When the temperature reaches 250 ° C, a large amount of oil smoke appears. It has a pungent odor and the soot particle size ranges from 0.01 microns to 0.3 microns.

The food is produced under high temperature and produces a large amount of “thermal oxidative decomposition products”, in which the decomposition products are dispersed into the air as smoke, forming oil fumes, mainly aldehydes, ketones, alcohols, etc., including benzopyrene, volatile highly carcinogenic substances such as pin amines and heterocyclic amine compounds are known. From 0.01μm to 100μm soot, less than 1μm of soot particles (about 20% of soot) will enter the bloodstream through the lungs, seriously affecting the health of the staff.

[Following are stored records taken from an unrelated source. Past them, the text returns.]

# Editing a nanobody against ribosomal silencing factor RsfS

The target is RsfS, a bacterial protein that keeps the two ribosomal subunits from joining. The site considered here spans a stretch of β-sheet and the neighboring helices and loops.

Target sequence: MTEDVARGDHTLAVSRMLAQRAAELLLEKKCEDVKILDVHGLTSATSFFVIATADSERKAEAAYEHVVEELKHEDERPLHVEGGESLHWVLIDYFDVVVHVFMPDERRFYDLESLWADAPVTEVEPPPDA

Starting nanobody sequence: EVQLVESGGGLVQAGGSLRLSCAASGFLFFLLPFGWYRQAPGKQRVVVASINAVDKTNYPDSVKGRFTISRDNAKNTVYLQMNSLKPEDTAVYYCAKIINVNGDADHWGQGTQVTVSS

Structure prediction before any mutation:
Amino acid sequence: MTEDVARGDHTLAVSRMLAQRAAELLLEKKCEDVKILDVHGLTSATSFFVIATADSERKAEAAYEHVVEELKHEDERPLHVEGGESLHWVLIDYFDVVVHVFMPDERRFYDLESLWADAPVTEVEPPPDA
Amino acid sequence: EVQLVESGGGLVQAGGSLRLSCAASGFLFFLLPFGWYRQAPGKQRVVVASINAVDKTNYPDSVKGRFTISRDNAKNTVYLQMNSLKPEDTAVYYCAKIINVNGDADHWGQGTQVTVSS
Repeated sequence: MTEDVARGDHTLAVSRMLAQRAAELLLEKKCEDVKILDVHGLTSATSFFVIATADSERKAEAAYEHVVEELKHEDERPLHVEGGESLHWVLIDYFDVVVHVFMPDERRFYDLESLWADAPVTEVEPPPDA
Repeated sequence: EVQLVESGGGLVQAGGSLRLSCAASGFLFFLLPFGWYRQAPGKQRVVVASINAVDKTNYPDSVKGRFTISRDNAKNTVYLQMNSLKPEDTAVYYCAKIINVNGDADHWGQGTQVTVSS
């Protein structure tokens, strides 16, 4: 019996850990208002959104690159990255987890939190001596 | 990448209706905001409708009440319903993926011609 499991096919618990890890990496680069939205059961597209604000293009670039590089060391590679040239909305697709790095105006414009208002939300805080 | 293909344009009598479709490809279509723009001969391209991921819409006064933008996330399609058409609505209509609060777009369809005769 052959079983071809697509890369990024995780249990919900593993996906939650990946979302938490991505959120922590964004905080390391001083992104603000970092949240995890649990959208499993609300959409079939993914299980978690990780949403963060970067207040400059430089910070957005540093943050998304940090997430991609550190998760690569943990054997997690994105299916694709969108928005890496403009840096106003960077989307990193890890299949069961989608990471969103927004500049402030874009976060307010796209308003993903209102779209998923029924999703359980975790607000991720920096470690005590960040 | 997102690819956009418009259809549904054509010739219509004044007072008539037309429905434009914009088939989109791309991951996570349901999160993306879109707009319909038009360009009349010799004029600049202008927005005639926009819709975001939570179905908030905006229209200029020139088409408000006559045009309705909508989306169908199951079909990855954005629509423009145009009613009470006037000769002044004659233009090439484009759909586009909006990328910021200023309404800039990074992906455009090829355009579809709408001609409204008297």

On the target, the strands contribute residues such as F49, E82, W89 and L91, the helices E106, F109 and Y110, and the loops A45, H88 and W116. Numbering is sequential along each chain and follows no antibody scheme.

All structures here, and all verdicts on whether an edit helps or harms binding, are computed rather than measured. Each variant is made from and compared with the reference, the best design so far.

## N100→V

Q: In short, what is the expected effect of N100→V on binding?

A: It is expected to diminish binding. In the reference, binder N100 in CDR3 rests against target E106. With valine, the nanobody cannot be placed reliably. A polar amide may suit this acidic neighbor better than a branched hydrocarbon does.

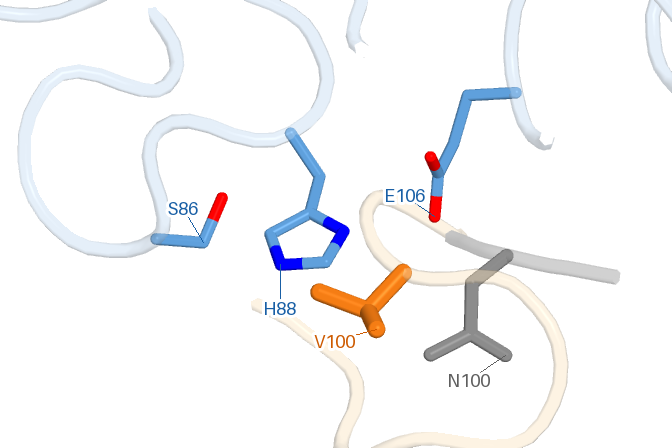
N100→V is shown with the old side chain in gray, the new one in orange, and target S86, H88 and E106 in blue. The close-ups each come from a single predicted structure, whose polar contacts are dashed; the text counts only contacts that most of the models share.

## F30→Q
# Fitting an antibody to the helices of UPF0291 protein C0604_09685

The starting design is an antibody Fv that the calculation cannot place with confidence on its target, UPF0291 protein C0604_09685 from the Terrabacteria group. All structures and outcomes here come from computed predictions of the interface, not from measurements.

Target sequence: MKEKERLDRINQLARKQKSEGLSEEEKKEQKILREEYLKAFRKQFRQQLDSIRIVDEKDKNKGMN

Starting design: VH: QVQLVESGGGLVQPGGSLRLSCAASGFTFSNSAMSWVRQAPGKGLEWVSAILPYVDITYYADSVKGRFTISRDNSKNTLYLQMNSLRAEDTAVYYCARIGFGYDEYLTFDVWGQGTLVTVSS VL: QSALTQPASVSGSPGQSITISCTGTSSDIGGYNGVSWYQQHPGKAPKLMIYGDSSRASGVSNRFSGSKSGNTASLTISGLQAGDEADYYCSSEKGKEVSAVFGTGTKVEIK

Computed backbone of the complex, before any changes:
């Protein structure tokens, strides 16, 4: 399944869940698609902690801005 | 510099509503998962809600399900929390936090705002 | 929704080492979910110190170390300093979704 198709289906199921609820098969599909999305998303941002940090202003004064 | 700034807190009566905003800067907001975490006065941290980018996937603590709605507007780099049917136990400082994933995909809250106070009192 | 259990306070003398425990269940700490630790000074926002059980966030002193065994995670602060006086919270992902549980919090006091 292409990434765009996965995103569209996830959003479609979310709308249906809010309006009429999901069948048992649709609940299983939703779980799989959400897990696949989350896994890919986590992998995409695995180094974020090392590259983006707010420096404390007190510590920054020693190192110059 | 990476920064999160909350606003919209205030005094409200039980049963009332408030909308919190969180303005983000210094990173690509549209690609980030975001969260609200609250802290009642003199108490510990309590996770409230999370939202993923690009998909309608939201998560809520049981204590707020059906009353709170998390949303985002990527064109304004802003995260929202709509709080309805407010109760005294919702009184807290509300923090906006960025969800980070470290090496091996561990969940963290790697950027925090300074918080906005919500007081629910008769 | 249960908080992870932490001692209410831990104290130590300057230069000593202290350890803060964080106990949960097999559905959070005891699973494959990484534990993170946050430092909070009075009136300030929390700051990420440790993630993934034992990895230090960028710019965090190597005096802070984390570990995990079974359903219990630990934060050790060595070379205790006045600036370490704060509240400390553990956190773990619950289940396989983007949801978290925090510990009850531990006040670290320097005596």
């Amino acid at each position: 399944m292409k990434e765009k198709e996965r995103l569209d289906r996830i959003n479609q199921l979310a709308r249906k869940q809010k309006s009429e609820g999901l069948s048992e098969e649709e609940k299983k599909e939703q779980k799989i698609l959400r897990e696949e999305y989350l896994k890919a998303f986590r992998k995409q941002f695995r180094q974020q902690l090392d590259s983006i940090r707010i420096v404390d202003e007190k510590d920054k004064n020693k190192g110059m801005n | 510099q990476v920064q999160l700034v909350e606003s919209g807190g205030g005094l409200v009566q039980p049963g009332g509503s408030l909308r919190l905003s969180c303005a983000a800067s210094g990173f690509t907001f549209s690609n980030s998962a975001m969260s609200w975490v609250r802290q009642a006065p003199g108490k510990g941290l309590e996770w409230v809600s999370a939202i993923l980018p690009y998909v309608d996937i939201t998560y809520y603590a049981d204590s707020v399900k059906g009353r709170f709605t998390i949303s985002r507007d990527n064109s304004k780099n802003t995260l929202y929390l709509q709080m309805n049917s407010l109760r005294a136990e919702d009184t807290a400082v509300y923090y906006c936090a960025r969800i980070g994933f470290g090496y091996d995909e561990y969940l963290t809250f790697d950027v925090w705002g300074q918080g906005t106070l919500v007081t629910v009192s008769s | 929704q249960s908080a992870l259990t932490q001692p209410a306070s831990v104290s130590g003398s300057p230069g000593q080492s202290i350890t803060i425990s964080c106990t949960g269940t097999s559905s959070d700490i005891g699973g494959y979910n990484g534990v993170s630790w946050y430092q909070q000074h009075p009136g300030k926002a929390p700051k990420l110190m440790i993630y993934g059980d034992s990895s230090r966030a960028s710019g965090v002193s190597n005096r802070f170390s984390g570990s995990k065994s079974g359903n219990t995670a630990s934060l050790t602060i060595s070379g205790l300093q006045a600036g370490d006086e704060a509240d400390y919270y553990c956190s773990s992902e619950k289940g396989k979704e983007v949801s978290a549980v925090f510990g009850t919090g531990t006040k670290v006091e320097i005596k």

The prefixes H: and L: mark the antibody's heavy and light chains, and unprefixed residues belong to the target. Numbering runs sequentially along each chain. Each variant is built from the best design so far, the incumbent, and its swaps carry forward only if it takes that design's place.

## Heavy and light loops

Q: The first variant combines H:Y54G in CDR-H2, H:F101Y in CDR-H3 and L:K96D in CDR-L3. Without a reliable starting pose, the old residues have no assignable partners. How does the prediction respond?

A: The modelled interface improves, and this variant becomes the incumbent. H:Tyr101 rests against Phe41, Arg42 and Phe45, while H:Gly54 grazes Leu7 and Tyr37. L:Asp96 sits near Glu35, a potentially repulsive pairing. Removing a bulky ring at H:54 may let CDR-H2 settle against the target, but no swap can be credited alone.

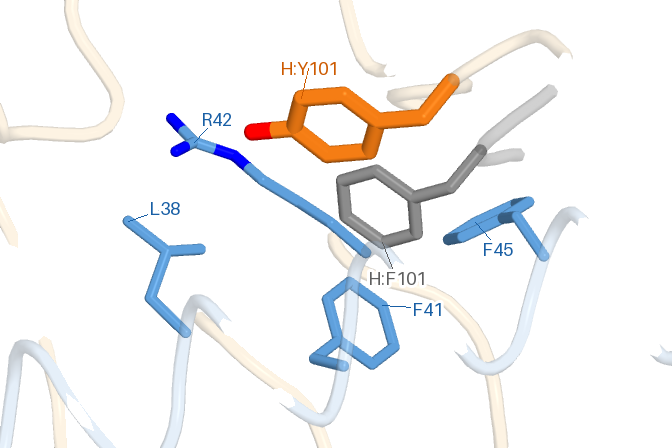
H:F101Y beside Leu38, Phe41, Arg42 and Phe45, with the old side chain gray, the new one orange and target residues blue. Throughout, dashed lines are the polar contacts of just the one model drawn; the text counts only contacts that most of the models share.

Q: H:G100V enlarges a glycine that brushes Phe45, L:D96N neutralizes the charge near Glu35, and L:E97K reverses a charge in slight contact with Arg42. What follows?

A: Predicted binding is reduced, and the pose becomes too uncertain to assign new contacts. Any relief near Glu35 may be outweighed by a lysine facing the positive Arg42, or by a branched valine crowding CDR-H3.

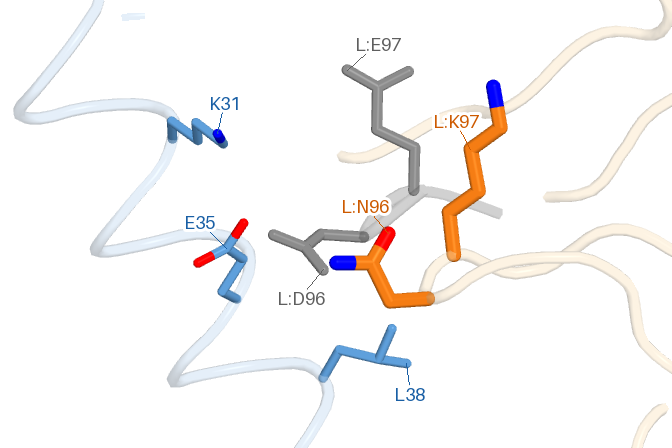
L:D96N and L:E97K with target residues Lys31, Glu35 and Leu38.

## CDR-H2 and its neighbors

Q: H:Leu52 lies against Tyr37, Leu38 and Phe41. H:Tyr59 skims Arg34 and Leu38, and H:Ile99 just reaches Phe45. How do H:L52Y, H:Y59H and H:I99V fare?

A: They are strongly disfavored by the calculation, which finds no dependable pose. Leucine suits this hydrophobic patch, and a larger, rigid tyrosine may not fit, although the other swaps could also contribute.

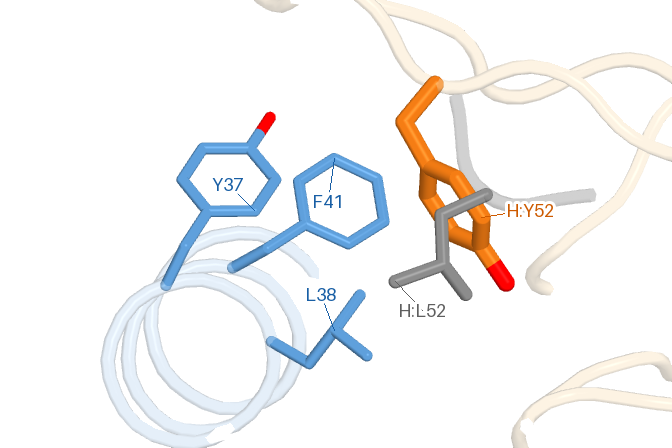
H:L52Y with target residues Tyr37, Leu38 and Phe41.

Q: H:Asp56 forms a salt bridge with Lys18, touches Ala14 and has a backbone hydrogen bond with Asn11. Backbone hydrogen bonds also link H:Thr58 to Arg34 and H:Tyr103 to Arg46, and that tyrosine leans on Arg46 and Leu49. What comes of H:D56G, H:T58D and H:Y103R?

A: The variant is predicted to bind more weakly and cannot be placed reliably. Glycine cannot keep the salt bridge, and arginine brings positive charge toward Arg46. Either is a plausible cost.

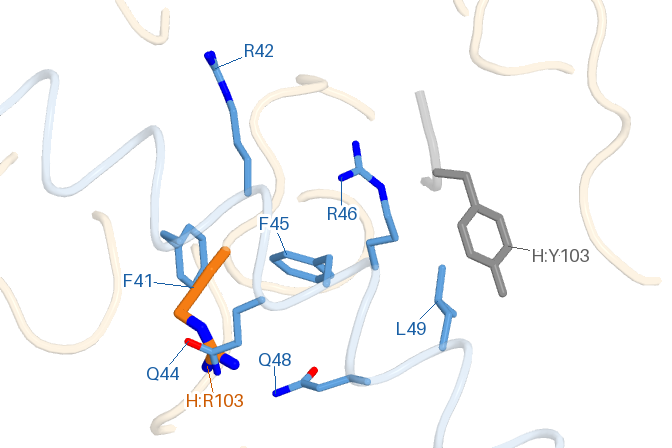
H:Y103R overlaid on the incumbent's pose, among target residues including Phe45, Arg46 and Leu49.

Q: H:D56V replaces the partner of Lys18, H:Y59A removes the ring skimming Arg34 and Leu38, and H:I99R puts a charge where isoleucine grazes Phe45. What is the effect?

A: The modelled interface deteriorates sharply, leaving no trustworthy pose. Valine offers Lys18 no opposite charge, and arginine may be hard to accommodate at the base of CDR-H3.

In the presence of soot, there are at least the following hazards:

Risk of slippery: Soot can be attached to the floor and stairs, even if it is far away from the place where the soot is produced, so that the ground is very slippery and dangerous.

Hazard to equipment: Fume can be spread everywhere, causing damage to some mechanical and electronic equipment. · The viscous oil mist condensate is easy to damage the dynamic balance of the fan and the noise elimination equipment, causing noise pollution of the induced draft fan.

Fire hazard: Another hazard of fumes is the risk of fire, especially in ventilation ducts and electrical control boxes.

It is prone to bacterial contamination and reproduction: soot gathers in the ventilation equipment pipeline, which will cause bacteria to multiply, spread and spread.

Health hazard: Soot can cause health hazards through skin, breathing, swallowing, and eye contact. Some oil particles enter the respiratory tract through breathing: small particles can enter the bloodstream directly. Even a little while in a soot-rich environment can make your lungs full of oil.

The harm of odor: the odor is mixed in the soot, which brings a lot of harm to people’s normal life.

The transfer of pollution affects the quality of the outdoor environment, causing contradictions between producers and surrounding residents.

The prevention of fumes pollution in catering industry

In recent years, with the emphasis and strengthening of the environmental protection departments on the remediation of oil fume pollution, people’s awareness of the dangers of oil smoke has increased, and the use of fume purifier has become more and more common.